The appeal concerned the meaning of the obligation imposed on the United Kingdom by the Habitats Directive, to prohibit “deliberate disturbance” of certain species of bats. All bats are European Protected Species, falling within Annex IV (a) of the Directive. The precise wording of the obligation may be found in Article 6(2) of the Directive, which states that
Member states shall take appropriate steps to avoid, in the special areas of conversation, the deterioration of natural habitats and the habitats of species as well as disturbance of the species for which the areas have been designated, in so far as such disturbance could be significant in relation to the objectives of this Directive.”
In its guidance on Article 12 of the Directive, the EU Commission points out that the prohibition
is not limited to significant disturbances of significant groups of animals
and indeed, this provision “covers all disturbance of protected species.”
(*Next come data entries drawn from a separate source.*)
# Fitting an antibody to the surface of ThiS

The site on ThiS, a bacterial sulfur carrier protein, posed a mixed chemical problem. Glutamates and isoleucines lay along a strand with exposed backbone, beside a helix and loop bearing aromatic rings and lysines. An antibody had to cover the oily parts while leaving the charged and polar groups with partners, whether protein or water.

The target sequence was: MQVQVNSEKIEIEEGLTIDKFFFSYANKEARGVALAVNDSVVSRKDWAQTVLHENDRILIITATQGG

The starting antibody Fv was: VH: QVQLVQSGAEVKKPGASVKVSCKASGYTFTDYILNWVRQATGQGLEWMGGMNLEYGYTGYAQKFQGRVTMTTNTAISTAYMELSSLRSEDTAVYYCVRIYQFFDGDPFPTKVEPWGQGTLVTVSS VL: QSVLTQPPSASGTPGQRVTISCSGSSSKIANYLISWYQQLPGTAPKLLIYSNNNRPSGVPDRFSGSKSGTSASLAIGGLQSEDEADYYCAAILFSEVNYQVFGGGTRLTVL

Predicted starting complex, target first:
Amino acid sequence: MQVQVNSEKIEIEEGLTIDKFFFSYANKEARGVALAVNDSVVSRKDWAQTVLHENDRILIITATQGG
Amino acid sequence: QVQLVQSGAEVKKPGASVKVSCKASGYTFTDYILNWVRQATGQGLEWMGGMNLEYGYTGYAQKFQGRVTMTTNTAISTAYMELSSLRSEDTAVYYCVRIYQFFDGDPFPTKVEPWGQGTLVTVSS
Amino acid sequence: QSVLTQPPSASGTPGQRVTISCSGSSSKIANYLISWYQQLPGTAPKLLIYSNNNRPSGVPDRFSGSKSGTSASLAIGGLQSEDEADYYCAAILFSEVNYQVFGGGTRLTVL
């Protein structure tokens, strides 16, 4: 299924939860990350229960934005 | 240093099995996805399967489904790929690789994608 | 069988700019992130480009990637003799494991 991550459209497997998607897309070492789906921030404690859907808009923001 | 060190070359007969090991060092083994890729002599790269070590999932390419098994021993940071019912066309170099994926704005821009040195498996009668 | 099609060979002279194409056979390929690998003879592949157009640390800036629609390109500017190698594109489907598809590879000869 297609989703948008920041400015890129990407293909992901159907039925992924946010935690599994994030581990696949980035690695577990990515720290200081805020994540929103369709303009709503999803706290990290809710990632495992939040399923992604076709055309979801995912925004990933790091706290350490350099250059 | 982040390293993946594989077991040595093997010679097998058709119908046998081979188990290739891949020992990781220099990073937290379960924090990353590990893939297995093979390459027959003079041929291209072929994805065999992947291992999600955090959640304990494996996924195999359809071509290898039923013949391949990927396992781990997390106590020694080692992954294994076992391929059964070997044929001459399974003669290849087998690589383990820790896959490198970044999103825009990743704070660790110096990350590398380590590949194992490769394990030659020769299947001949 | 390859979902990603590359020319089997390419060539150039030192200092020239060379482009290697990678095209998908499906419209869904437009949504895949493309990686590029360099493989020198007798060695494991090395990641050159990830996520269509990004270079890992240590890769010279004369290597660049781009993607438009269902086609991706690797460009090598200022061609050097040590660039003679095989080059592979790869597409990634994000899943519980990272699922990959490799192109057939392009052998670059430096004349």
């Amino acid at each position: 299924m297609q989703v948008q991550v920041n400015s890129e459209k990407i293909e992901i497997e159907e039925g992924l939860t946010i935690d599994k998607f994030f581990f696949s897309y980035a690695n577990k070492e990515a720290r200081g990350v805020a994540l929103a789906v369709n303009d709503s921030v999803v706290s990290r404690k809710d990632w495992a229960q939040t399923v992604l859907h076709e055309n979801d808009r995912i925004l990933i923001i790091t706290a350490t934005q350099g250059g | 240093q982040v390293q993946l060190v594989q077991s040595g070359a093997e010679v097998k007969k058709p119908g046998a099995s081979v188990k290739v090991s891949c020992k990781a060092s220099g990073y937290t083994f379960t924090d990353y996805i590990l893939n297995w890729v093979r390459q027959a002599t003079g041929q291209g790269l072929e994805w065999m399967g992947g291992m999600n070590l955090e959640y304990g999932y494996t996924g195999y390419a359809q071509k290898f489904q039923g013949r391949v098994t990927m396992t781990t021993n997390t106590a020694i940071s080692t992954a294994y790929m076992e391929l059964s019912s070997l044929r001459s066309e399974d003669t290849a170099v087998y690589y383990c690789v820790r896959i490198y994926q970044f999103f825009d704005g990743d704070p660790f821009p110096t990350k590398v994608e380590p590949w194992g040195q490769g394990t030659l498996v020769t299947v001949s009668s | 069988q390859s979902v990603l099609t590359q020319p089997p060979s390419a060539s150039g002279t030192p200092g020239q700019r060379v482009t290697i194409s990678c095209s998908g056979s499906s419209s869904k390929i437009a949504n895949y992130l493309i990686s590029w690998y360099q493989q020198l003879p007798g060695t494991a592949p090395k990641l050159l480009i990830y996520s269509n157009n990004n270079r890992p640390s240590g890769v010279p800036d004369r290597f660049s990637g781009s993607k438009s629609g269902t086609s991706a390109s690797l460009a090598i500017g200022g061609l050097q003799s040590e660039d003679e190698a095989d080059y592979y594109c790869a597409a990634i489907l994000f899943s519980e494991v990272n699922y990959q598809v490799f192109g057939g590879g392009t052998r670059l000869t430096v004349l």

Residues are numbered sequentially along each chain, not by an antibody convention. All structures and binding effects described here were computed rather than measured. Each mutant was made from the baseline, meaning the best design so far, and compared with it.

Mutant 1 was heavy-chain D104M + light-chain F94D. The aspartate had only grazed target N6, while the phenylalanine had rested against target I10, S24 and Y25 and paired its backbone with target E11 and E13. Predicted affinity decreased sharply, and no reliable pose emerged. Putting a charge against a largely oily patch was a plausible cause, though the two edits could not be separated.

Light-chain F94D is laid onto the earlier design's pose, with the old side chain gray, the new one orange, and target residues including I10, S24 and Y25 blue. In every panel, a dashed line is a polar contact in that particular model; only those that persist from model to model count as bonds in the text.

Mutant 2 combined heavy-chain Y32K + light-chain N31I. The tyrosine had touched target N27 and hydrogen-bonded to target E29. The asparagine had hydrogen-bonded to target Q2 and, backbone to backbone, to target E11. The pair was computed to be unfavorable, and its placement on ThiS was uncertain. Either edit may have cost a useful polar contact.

The case also dealt with the scope of the obligation in domestic legislation on planning authorities to have regard to the requirements of the Habitats Directive. Article 39 (1) (b) of the 1994 Regulations which forbids the deliberate disturbance of wild animals of a European protected species is in effect the domestic enforcement mechanism for the Directive.
The respondent County Council granted planning permission in July 2009 for a proposed three mile stretch of roadway to provide a rapid bus service in South-East Hampshire. The supporters of this scheme argued that it would create a new and efficient form of public transport to the benefit of many residents, workers and visitors to the area. Environmental objections arose, however, on grounds that the proposed path of the busway runs along the path of an old railway line, which over the years of desuetude has become an ecological corridor for various flora and fauna.
When the planning application was submitted in March 2009 it was objected to by Natural England (the Government’s adviser on nature conservation) on grounds of the impact of the development on bats. This objection was withdrawn after the Council submitted an Updated Bat Survey (UBS), which recorded that no bat roosts were found on the site. It was acknowledged however that the removal of trees and vegetation would result in a loss of good quality bat foraging habitat; it was also recognised that the busway would increase the risk of collision with buses.
The appellant, a local resident, challenged the permission on environmental grounds, including its impact on several species of European protected bats. The challenge failed before the High Court and Court of Appeal, but the appellant was given limited permission to appeal on two issues of general importance.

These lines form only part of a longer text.